Nevertheless when he left the house he was in a curious rage with life. On so many occasions he himself had been guilty of spoiling life, and even in his worst moods of arrogance and ill-temper he had recognised that.
But often during the War he had seen cloven hoofs pushing the world, now here, now there, and had heard the laughter of the demons watching from their dusky woods. At such times his imagination had faded as the sunlit glow fades from the sky, leaving steel-grey and cold horizons all sharply defined and of a menacing reality.
In his imagination he had seen Duncombe depart, and the picture had been coloured with soft-tinted promises and gentle prophecies—now in the harsh fact Duncombe was gone just as the letter-box stood in Hill Street and the trees were naked in Berkeley Square. Life had no right to do this, and even, so arrogantly certain are we all of our personalities, he felt that this desire should be important enough to defeat life's purpose.
Christina and her mother, Millie and her lover, Duncombe and his operation, what was life about to permit these things? How strongly he felt in his youth his own certainty of survival, but one cock of life's finger and where was he?
Well, he was in Piccadilly Circus, and once again, as many months before, he stopped on the edge of the pavement looking across at the winged figure, feeling all the eddy of the busy morning life about him, swaying now here, now there, like strands of coloured silk, above which were human faces, but impersonal, abstracted, like fish in a shining sea.
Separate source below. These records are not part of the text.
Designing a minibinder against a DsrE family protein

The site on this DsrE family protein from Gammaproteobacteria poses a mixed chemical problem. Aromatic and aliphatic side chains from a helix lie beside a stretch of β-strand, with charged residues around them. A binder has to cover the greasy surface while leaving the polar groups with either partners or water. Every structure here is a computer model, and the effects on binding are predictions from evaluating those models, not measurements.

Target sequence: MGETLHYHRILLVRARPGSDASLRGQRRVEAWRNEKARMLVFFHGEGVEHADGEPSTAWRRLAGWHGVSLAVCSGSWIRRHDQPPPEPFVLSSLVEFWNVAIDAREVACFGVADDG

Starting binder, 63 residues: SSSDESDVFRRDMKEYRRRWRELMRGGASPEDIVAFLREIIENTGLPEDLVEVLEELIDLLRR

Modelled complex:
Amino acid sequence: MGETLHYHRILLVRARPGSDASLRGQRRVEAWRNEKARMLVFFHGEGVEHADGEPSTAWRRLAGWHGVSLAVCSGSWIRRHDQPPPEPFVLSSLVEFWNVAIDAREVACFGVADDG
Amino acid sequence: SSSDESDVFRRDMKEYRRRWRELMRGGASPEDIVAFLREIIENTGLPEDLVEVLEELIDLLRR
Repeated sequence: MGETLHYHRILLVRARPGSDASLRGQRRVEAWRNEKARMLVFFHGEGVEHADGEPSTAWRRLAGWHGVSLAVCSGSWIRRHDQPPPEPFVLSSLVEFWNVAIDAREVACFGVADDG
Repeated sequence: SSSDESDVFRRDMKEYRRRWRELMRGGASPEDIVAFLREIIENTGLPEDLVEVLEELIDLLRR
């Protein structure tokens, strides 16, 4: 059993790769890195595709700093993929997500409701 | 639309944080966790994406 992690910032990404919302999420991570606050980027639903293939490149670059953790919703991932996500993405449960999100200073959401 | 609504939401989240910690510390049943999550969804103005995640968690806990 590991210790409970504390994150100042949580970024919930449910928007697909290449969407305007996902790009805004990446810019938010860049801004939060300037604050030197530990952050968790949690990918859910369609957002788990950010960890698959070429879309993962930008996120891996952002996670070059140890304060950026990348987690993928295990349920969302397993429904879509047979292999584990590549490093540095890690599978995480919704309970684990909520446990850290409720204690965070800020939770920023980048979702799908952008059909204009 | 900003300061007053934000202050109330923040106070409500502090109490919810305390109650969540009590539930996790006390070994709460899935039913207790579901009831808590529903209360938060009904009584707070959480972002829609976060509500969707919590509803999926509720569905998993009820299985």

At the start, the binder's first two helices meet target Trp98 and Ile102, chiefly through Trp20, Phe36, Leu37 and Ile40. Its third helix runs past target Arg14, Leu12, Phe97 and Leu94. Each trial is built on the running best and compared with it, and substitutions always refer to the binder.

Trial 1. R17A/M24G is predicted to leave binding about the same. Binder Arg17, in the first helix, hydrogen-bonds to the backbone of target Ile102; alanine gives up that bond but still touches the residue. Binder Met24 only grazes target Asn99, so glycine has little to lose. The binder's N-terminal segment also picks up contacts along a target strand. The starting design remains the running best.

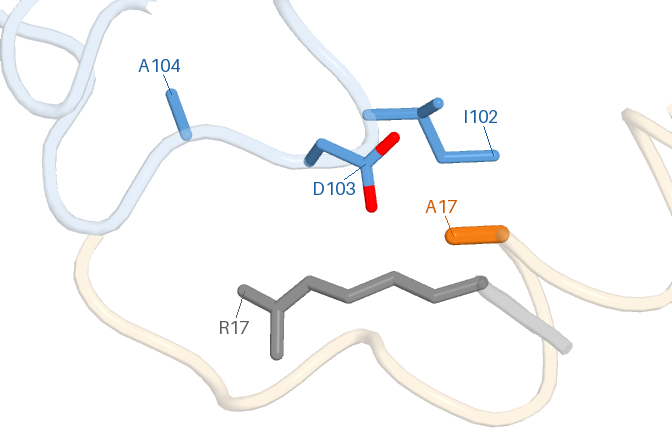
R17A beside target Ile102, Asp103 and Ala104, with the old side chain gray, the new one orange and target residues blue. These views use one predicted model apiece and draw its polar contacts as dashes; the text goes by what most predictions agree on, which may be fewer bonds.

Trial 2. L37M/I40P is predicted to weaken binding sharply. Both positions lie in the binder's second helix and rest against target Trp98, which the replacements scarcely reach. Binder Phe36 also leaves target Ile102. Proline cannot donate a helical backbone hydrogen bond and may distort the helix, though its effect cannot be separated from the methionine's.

The people, the place, then suddenly through his own anger and soreness and sense of loss that moment of expectation again when he rose gigantic above the turmoil, when beautiful music sounded. The movement, suddenly apprehensive, ceased! like God he raised his hand, the fountain swayed, the ground opened and——
Standing almost at his side, unconscious of him, waiting apparently for an omnibus, was Baxter.